[Records drawn from a dataset]
§
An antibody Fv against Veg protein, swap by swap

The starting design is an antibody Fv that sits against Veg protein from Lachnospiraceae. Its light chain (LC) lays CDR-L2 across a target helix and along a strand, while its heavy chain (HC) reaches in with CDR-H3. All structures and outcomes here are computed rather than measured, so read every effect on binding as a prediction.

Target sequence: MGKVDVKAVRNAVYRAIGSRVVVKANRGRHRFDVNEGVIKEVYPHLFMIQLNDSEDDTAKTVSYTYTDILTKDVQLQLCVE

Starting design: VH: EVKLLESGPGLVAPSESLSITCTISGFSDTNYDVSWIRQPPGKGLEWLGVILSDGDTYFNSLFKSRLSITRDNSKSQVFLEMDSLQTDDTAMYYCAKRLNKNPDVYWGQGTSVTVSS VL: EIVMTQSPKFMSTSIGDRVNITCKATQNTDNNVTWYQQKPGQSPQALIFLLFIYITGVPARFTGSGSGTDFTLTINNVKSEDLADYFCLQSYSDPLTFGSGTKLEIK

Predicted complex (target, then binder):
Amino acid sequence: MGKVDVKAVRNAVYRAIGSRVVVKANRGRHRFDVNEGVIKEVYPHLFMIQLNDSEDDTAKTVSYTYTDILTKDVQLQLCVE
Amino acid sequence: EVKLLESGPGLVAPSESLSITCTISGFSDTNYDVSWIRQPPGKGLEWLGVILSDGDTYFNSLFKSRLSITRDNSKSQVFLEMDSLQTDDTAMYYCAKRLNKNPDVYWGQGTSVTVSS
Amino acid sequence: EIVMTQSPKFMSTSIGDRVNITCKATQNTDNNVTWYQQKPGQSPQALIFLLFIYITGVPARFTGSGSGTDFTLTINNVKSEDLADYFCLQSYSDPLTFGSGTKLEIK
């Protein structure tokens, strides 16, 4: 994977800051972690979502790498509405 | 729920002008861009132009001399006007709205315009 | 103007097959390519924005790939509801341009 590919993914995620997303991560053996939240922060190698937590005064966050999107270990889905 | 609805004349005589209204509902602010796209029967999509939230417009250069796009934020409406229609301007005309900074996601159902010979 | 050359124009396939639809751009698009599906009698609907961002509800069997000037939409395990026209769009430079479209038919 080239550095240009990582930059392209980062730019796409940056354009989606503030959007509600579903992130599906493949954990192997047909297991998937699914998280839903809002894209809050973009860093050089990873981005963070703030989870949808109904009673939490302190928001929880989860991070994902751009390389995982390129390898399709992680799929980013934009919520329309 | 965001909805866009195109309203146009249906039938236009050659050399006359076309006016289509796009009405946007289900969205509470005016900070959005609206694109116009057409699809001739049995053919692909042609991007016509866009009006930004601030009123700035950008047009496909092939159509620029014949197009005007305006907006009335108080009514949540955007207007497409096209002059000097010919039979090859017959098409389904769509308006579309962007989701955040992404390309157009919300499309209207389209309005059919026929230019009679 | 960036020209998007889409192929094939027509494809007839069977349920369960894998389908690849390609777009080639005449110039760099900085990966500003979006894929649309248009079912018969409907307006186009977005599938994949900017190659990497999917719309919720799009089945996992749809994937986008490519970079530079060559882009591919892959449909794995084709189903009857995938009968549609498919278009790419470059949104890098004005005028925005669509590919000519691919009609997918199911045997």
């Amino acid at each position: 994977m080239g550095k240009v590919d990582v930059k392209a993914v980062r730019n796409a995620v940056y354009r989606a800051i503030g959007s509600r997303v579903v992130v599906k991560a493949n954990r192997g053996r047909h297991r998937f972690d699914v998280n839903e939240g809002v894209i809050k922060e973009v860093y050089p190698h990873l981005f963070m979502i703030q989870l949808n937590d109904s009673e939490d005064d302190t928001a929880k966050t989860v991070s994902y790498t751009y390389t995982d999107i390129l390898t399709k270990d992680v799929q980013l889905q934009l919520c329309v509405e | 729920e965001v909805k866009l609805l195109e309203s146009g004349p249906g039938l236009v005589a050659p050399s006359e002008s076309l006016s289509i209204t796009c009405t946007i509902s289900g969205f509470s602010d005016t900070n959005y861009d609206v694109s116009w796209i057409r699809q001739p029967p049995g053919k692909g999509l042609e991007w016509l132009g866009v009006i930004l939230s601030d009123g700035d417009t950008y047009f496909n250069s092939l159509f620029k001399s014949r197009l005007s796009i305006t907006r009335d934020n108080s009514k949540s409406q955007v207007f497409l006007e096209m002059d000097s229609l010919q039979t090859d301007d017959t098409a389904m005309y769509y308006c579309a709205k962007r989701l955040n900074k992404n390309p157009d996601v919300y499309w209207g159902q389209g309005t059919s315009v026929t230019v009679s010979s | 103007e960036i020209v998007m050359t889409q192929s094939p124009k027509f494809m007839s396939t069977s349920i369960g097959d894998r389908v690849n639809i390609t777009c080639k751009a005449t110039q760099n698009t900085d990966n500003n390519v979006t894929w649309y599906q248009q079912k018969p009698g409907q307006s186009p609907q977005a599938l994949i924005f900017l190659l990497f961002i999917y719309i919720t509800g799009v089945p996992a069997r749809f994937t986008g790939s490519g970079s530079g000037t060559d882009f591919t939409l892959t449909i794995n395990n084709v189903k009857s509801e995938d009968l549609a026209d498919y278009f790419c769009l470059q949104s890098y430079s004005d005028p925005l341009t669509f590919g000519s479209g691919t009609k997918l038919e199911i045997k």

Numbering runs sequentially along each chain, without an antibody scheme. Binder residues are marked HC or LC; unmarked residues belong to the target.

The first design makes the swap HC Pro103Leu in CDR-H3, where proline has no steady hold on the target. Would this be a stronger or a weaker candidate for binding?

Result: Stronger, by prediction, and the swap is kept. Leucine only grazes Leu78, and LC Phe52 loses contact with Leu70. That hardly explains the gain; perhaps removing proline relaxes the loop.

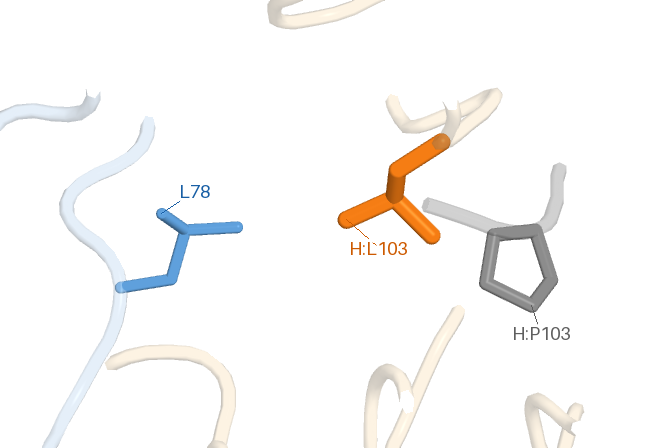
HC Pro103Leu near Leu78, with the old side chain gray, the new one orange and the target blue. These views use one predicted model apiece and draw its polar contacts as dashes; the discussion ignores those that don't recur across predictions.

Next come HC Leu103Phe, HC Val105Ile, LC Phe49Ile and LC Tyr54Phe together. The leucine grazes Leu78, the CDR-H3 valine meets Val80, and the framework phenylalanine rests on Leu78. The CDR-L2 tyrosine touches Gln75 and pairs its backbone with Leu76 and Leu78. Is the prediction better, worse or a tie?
§
Starting at the line that contains "Numbering runs sequentially", reproduce every line through the last one in the records exactly, and omit all pictures.

Numbering runs sequentially along each chain, without an antibody scheme. Binder residues are marked HC or LC; unmarked residues belong to the target.

The first design makes the swap HC Pro103Leu in CDR-H3, where proline has no steady hold on the target. Would this be a stronger or a weaker candidate for binding?

Result: Stronger, by prediction, and the swap is kept. Leucine only grazes Leu78, and LC Phe52 loses contact with Leu70. That hardly explains the gain; perhaps removing proline relaxes the loop.

HC Pro103Leu near Leu78, with the old side chain gray, the new one orange and the target blue. These views use one predicted model apiece and draw its polar contacts as dashes; the discussion ignores those that don't recur across predictions.

Next come HC Leu103Phe, HC Val105Ile, LC Phe49Ile and LC Tyr54Phe together. The leucine grazes Leu78, the CDR-H3 valine meets Val80, and the framework phenylalanine rests on Leu78. The CDR-L2 tyrosine touches Gln75 and pairs its backbone with Leu76 and Leu78. Is the prediction better, worse or a tie?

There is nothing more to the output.